### Task brief
Search the records below for the word "becomes" and show every line where it occurs.
Task input: Begin
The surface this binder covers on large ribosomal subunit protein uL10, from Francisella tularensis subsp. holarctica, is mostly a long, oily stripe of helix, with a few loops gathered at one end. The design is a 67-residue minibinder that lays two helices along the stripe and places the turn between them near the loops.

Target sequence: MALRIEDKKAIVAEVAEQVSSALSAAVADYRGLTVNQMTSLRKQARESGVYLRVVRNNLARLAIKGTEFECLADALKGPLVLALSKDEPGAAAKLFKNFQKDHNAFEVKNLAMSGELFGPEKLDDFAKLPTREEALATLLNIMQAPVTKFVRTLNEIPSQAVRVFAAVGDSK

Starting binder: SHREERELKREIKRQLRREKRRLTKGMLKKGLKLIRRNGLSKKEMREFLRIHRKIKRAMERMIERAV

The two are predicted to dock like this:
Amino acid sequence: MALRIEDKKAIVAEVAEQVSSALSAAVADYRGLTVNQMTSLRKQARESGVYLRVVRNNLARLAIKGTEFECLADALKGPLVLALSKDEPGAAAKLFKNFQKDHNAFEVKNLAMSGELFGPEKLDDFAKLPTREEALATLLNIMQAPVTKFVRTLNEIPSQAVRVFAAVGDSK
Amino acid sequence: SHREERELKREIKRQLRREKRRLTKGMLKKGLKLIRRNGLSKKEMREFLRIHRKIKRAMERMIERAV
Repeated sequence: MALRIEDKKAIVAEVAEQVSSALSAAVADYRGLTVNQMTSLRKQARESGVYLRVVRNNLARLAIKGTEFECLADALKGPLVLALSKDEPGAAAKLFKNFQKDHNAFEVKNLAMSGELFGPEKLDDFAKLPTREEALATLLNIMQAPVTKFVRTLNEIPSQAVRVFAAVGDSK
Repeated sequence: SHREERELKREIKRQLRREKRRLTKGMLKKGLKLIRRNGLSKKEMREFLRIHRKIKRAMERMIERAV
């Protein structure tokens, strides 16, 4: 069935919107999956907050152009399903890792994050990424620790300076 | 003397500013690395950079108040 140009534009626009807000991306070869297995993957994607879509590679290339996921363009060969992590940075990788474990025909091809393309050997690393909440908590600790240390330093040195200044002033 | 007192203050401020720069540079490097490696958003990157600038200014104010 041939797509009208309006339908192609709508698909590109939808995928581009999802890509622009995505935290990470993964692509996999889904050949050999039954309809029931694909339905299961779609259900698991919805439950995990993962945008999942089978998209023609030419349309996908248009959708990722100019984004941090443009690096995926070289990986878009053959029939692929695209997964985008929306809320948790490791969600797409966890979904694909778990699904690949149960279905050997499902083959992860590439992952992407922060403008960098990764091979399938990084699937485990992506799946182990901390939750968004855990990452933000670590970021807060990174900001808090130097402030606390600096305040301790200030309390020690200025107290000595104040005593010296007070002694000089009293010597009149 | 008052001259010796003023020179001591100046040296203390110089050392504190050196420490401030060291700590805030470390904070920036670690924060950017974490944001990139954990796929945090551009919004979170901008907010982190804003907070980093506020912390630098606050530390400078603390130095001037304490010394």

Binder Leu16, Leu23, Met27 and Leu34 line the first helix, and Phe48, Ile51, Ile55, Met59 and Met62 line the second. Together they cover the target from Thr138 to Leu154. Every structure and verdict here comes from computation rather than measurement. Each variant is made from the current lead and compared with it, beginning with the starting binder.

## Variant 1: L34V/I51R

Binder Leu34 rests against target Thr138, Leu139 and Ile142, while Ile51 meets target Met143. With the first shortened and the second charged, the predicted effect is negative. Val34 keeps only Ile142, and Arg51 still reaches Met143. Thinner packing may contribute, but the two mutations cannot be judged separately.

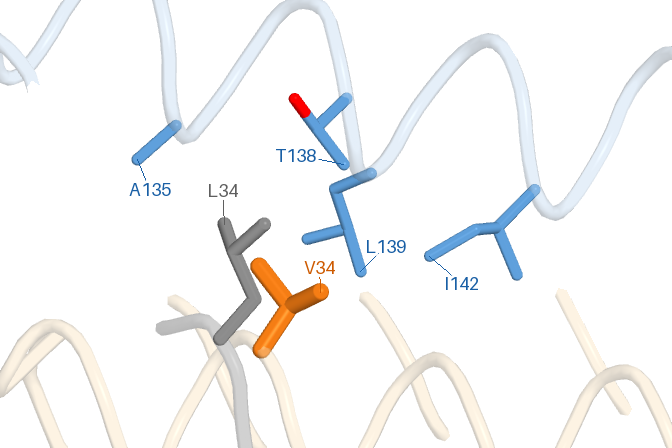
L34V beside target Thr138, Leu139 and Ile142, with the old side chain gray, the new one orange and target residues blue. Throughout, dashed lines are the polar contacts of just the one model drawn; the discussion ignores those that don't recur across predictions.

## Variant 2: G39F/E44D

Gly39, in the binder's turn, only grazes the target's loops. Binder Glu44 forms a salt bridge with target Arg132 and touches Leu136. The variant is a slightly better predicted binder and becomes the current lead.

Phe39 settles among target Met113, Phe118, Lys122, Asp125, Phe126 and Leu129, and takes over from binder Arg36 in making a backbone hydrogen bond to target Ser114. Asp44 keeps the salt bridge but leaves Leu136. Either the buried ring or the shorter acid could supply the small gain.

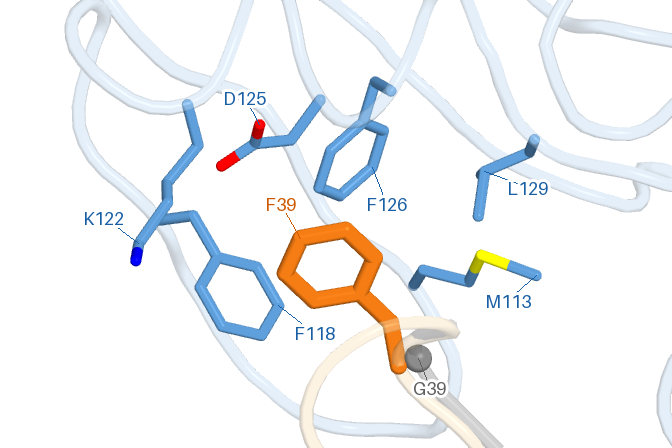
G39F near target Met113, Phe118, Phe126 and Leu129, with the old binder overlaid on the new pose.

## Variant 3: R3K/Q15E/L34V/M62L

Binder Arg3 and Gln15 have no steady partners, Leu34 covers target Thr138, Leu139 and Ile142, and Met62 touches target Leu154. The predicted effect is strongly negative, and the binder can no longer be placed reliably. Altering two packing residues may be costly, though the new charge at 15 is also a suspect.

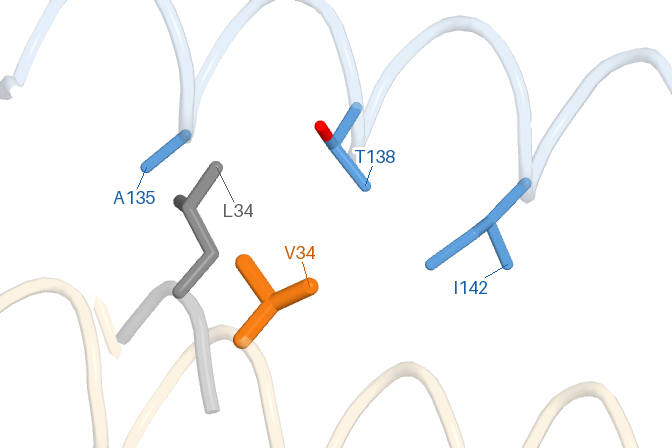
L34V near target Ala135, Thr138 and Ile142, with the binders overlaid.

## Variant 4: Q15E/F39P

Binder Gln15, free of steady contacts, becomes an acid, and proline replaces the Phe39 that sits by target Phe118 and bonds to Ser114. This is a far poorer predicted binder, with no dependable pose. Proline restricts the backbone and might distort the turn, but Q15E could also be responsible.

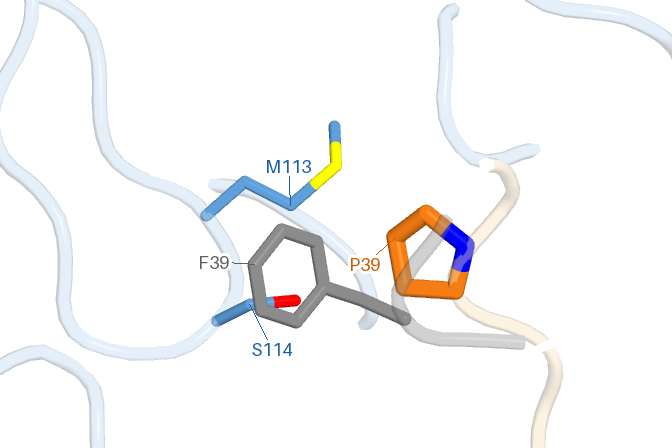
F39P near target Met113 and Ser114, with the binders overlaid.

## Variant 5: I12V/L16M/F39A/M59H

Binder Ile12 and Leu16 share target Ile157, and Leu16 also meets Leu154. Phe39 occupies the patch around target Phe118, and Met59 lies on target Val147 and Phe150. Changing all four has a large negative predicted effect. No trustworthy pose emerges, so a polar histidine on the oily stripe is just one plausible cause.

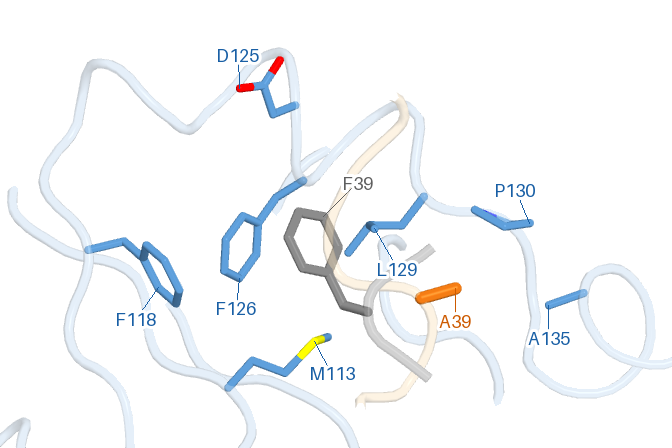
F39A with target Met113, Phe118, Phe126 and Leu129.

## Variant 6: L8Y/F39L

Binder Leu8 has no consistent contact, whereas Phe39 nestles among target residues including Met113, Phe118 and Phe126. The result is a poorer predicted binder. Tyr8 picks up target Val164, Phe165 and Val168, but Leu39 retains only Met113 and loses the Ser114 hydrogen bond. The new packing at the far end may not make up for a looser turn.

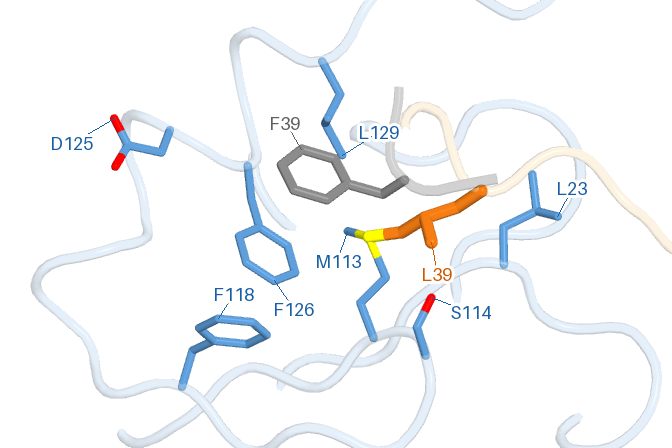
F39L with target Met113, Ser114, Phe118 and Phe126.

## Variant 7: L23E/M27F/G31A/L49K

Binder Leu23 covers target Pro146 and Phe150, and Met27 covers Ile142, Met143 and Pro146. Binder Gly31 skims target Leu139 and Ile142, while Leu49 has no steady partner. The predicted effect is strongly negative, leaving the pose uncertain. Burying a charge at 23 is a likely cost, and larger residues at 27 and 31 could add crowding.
Task input: End
### Answer to the exercise
Gly39, in the binder's turn, only grazes the target's loops. Binder Glu44 forms a salt bridge with target Arg132 and touches Leu136. The variant is a slightly better predicted binder and becomes the current lead.
Binder Gln15, free of steady contacts, becomes an acid, and proline replaces the Phe39 that sits by target Phe118 and bonds to Ser114. This is a far poorer predicted binder, with no dependable pose. Proline restricts the backbone and might distort the turn, but Q15E could also be responsible.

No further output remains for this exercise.